The bill “also demands the complete lifting of all sanctions against Iran as part of any final nuclear accord,” AP wrote (emphasis added).

Iranian Supreme Leader Ayatollah Ali Khamenei made the same demand in a live television broadcast on Tuesday this week: “All financial and economic sanctions imposed by the UN Security Council, the U.S. Congress or the U.S. government should be lifted immediately when we sign a nuclear agreement.” He also ruled out a long-term halt to nuclear work, saying, “Freezing Iran’s research and development for a long time like 10 or 12 years is not acceptable,” Reuters reported.

Who is in the power position in these negotiations? Supposedly it’s America and other Western states that are trying to restrict Iran—but Iran is the one dictating all the terms.

The real kicker in that AP story is this: While Iran’s parliament was taking that vote last Sunday, some of the lawmakers were chanting, “Death to America.”

It makes me wonder: What would Iran have to do in order for the U.S. to say, You know, maybe these negotiations aren’t such a good idea?

Forget the terms of the deal—Iran is proving in countless ways that the negotiations themselves are absurd. The idea that they will do anything to change Iran’s conduct or tether its nuclear ambitions is a joke.

The New York Times report on the skittish former Obama advisers made the additional point that the ayatollah on Tuesday “heightened the pressure facing negotiators by appearing to back away from several preliminary understandings reached between Iran and the West in early April, including in areas where Mr. Obama’s former advisers urged a hardening of the American position” (emphasis added). So even those few areas where it appeared the U.S. had achieved something resembling modest concessions from Iranian negotiators were undone with a wave of the ayatollah’s hand.

The list is long, and growing continually longer, of all that Iran has done to demonstrate its bad faith, its double-dealing and deceit during these negotiations. It is not backing down at all. It continues to refuse to make concessions; instead it makes demands. It accuses the U.S. of lying, while talking out of both sides of its mouth. It makes provocations that undermine Western interests—take for example the revelation from last week that even as negotiations are supposed to be winding down, Iran is ramping up its support for the Taliban in Afghanistan, which is fighting the U.S.! It continues to demonstrate its determination to do as it pleases regardless of what comes of the talks.

Iran is sitting at the negotiating table—while making demands, and openly and brazenly carrying on with its nuclear program and sponsorship of terrorism. It has done virtually nothing to curb the behavior that is so concerning to other nations, and that necessitated the economic sanctions and other steps to prevent Iran from getting nuclear weapons.

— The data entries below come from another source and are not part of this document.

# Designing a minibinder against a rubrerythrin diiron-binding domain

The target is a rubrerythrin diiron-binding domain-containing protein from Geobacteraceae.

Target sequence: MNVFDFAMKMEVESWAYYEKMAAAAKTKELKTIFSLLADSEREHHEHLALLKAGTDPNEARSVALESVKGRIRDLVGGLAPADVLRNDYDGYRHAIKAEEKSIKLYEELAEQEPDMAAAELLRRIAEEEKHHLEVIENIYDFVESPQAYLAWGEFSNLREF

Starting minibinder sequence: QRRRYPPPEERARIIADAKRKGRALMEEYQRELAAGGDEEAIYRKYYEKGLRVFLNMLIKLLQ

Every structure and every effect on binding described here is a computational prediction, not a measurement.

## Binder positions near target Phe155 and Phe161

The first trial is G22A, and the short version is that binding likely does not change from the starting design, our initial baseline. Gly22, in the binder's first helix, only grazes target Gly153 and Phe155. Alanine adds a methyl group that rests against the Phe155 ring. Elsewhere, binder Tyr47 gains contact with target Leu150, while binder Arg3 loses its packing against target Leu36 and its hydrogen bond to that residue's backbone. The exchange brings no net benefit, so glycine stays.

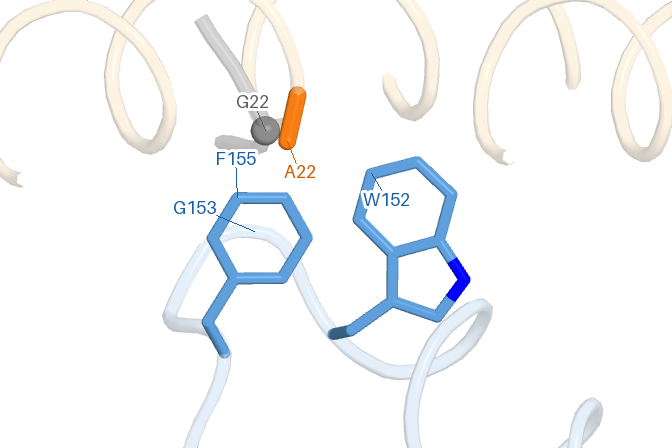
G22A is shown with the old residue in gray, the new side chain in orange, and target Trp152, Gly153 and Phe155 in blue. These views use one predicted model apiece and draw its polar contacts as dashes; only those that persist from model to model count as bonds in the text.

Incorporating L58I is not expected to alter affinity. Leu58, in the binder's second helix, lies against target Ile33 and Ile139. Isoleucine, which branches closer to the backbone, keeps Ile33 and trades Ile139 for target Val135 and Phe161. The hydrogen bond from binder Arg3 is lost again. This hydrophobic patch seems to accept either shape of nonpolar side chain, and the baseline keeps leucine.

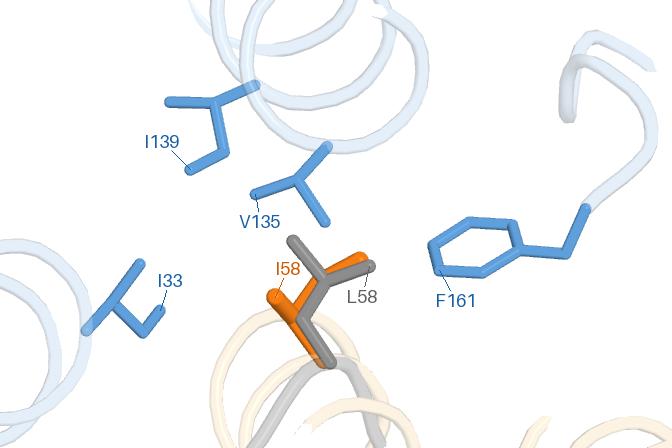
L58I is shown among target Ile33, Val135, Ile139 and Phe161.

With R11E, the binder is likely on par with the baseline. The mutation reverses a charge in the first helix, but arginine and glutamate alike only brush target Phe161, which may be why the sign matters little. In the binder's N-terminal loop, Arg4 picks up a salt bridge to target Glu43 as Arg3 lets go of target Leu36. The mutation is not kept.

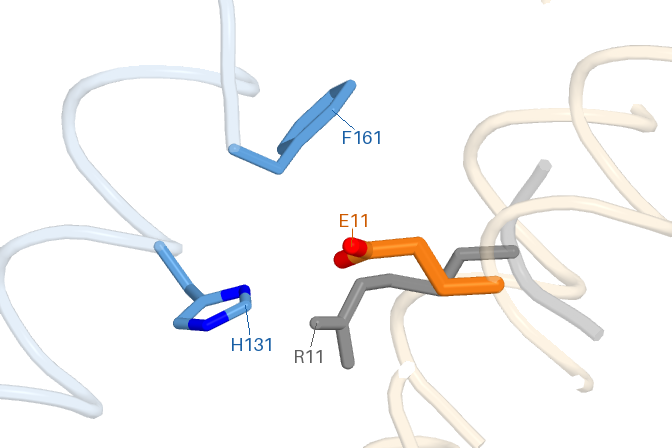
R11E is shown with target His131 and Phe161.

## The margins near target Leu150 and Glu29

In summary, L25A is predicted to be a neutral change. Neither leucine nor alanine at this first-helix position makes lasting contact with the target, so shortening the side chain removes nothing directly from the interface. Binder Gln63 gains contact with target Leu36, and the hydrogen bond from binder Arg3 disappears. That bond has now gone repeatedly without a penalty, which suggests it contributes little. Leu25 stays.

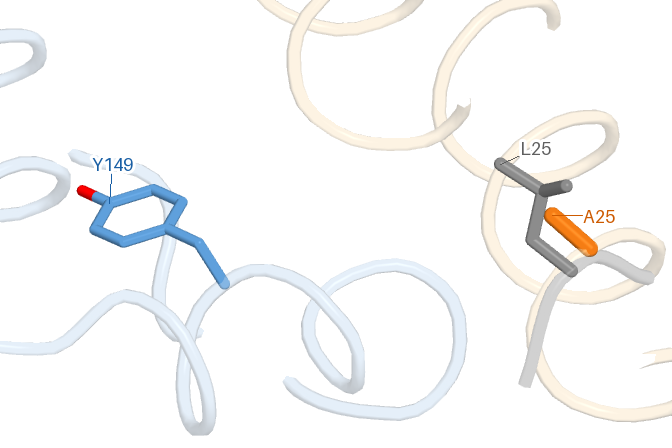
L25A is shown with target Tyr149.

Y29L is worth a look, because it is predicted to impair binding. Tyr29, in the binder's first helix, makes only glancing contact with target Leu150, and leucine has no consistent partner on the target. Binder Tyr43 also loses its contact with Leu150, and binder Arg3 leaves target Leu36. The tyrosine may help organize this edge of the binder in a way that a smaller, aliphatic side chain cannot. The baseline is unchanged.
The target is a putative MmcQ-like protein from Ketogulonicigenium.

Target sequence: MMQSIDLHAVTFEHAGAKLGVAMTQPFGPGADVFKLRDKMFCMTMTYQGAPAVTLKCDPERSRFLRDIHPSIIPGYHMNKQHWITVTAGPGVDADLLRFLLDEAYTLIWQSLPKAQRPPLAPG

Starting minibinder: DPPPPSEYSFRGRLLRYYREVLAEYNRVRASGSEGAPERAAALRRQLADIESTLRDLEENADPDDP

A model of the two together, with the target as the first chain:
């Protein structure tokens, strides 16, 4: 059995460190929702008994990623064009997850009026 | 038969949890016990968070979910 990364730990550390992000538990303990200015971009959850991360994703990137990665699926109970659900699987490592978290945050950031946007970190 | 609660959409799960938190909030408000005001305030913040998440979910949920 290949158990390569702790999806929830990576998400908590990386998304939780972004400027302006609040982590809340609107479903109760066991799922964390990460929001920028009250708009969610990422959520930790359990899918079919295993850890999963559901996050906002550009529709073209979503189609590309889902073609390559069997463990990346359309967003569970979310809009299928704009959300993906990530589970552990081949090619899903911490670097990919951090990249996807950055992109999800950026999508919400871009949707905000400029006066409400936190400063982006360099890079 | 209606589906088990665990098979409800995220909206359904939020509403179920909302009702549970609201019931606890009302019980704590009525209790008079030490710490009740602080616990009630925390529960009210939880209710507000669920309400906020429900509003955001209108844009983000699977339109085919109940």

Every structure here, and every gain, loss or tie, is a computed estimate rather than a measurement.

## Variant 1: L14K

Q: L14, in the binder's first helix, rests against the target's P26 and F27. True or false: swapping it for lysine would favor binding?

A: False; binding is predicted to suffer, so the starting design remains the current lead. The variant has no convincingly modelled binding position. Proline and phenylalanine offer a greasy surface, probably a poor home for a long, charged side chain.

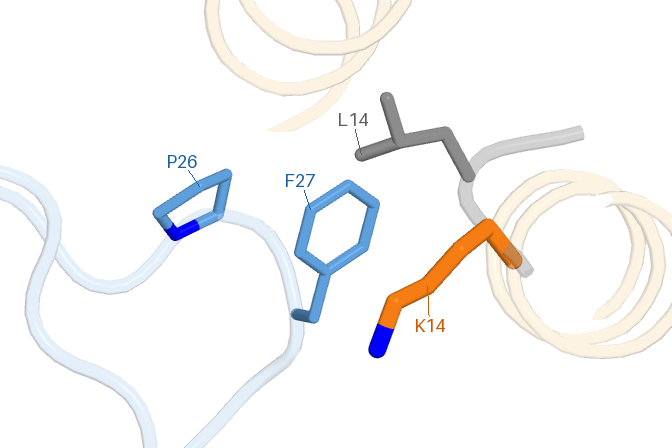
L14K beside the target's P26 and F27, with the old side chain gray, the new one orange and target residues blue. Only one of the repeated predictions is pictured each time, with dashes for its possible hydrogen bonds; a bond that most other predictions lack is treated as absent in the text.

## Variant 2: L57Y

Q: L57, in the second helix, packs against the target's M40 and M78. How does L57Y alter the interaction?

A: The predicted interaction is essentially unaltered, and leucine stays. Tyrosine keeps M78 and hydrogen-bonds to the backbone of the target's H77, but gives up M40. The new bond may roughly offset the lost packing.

And yet the talks continue. And now a deal looms.

Are these the most insane negotiations in history?

Has there ever been a time in international negotiations when the nations supposedly in control and working to bring a rogue nation to heel were so willing to overlook such open contempt, such hostility?

The mind tracks back to the peace talks with Adolf Hitler before World War ii, and recalls just how naive, how blind, Western nations were to consider this tyrant a reliable negotiating partner. But even there, the führer was at least making a pretense of seeking peace. He was not all demands and dictates, at least not publicly. You didn’t have German lawmakers chanting “Death to France! Death to Britain!” Did you? Maybe I’m wrong, but while negotiations were taking place, weren’t the Nazis a bit more genteel and subtle? Didn’t they at least try to play along and to give the Chamberlains and peaceniks of the day some semblance of hope that it wasn’t all a complete ruse and a fraud?

Iran feels no such obligation. Washington has given it no reason to.

And this time, it is nuclear weapons at stake.